**TASK**.
Look through the listing below and give the number of lines that hold "both". Say nothing more.

**MATERIAL FOR THIS TASK**.

* * *

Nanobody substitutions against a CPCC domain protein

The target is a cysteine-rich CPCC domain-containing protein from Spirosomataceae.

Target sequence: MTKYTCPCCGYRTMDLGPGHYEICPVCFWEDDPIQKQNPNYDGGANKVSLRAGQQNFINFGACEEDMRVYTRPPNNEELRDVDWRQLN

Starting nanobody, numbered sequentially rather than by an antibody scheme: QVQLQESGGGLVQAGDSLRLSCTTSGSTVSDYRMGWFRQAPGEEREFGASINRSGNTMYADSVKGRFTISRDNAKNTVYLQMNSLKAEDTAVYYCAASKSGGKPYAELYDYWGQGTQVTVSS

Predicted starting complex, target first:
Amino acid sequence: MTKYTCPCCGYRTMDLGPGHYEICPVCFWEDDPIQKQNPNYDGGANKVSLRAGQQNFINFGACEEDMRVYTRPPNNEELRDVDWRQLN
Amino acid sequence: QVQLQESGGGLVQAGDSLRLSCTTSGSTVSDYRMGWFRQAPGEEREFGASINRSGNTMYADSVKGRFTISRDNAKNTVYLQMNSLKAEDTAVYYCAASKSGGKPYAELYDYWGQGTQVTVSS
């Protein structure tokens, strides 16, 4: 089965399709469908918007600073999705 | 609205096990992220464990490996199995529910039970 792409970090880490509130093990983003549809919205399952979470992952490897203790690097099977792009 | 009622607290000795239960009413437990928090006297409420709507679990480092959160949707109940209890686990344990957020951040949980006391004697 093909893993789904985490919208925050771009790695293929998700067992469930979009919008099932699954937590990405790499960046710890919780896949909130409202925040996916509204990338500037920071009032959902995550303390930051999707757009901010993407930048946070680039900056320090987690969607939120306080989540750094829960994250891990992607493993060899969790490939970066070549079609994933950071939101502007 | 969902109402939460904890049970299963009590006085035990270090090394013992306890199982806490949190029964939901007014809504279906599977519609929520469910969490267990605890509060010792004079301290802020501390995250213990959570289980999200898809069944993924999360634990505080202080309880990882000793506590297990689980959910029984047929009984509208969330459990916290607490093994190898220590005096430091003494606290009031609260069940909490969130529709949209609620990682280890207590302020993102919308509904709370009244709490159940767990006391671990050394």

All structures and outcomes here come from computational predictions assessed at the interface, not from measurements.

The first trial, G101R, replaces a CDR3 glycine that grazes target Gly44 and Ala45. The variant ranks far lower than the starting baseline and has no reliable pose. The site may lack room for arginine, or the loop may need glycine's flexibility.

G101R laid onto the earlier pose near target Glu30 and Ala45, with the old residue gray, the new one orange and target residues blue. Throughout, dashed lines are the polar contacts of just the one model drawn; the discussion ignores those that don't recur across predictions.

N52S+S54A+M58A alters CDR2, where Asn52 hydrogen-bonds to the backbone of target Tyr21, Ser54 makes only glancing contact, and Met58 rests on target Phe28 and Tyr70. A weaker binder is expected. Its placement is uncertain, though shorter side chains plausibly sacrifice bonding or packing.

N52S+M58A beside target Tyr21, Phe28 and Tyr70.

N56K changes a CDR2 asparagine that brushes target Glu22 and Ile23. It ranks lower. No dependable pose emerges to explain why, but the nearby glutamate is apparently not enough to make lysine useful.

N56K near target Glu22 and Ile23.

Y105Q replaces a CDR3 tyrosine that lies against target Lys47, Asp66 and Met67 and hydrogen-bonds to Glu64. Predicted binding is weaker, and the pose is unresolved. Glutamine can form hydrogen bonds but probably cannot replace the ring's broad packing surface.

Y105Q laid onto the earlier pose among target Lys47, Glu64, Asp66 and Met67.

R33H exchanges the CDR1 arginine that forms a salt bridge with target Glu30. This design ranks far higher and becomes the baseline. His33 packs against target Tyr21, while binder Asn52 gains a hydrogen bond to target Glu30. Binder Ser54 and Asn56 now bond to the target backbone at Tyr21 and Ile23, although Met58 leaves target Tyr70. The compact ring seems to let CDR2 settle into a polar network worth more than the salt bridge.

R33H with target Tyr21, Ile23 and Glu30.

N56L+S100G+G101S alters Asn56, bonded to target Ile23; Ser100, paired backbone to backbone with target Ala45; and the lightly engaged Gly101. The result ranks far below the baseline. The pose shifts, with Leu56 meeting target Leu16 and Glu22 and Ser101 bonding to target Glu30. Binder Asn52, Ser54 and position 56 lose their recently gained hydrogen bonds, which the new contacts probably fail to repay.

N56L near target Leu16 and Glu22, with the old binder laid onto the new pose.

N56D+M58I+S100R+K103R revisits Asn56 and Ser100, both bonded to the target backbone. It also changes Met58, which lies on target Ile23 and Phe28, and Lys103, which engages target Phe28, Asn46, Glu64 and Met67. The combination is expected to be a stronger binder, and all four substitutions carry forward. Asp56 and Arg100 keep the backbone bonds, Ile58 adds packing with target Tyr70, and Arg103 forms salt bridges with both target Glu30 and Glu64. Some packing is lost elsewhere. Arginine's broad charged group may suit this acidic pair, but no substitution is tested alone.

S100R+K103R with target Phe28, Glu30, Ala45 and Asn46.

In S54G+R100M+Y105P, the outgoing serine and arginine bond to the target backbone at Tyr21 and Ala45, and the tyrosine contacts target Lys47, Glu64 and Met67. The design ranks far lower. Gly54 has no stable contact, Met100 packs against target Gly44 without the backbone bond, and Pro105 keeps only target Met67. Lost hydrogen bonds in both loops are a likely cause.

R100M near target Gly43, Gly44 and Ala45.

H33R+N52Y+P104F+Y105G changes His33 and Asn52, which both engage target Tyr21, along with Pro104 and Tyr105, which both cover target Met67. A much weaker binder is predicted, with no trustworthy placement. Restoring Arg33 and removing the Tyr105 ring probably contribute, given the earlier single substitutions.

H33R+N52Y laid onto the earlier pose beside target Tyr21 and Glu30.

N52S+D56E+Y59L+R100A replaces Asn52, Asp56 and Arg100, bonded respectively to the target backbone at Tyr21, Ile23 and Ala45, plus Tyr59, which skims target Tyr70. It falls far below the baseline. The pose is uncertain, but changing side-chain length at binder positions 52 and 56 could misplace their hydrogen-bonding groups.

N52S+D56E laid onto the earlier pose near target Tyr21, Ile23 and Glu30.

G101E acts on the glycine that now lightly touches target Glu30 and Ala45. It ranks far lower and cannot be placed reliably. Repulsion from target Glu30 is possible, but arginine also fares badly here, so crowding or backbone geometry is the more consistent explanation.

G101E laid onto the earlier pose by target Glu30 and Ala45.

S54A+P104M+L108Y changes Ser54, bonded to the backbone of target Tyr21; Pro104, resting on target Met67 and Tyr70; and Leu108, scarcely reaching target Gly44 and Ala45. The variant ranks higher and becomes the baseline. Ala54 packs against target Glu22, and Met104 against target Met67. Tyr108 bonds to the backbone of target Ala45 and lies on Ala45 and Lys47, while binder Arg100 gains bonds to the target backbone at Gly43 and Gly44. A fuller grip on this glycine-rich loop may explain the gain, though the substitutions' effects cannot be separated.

* * *

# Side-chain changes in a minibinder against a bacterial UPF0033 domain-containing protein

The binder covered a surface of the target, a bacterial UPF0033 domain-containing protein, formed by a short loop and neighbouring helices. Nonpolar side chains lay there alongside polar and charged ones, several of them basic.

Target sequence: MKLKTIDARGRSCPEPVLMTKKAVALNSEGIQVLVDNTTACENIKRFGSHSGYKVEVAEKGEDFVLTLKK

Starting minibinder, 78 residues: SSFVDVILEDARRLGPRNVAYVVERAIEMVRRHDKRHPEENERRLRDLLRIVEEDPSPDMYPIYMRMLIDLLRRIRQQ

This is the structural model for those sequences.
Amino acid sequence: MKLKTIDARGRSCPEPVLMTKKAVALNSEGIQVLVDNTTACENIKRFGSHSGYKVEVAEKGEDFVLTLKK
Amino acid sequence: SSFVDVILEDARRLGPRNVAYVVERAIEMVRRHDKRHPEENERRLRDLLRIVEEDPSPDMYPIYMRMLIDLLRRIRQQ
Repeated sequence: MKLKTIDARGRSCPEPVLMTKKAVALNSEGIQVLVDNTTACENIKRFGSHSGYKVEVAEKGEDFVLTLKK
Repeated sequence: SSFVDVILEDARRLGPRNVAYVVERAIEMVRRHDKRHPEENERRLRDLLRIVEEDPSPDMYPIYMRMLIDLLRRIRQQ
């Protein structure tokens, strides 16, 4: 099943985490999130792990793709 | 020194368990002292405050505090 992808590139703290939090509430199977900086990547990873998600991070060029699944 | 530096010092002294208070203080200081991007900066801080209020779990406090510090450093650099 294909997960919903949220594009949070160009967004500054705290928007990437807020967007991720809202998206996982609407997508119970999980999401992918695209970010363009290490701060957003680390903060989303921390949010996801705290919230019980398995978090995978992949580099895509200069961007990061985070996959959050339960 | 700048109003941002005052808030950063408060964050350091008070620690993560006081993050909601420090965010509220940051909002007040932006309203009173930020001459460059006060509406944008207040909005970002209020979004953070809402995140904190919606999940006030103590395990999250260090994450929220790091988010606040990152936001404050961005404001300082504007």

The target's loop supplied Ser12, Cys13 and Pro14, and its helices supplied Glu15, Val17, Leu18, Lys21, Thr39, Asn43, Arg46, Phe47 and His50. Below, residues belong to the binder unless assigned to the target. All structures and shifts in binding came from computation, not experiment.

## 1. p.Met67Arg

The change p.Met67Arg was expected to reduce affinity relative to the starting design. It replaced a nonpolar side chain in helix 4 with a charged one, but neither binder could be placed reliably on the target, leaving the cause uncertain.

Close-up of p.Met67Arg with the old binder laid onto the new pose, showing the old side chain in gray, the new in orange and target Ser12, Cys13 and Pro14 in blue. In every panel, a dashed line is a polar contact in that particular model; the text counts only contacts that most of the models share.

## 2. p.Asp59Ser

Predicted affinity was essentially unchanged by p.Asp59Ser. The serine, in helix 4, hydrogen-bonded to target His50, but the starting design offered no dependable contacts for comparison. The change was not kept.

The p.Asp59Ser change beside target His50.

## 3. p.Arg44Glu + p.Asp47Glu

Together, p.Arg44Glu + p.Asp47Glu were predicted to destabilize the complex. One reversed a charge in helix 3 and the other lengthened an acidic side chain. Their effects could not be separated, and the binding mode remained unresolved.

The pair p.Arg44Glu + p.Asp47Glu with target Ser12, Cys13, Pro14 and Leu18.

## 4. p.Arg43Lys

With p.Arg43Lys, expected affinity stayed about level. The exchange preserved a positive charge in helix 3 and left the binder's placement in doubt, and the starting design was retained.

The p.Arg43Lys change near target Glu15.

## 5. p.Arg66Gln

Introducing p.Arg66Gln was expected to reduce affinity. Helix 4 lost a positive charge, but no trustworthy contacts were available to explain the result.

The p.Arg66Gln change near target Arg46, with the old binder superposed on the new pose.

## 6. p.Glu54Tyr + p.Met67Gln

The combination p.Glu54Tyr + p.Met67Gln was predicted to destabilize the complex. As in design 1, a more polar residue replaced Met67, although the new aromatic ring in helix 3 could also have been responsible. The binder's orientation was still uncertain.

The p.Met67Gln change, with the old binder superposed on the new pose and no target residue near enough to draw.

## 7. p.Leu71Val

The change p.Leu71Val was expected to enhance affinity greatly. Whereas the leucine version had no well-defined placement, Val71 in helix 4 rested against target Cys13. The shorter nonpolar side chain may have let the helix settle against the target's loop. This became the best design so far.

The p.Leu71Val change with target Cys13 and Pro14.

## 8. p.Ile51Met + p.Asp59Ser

* * *

**WORKED SOLUTION**.
3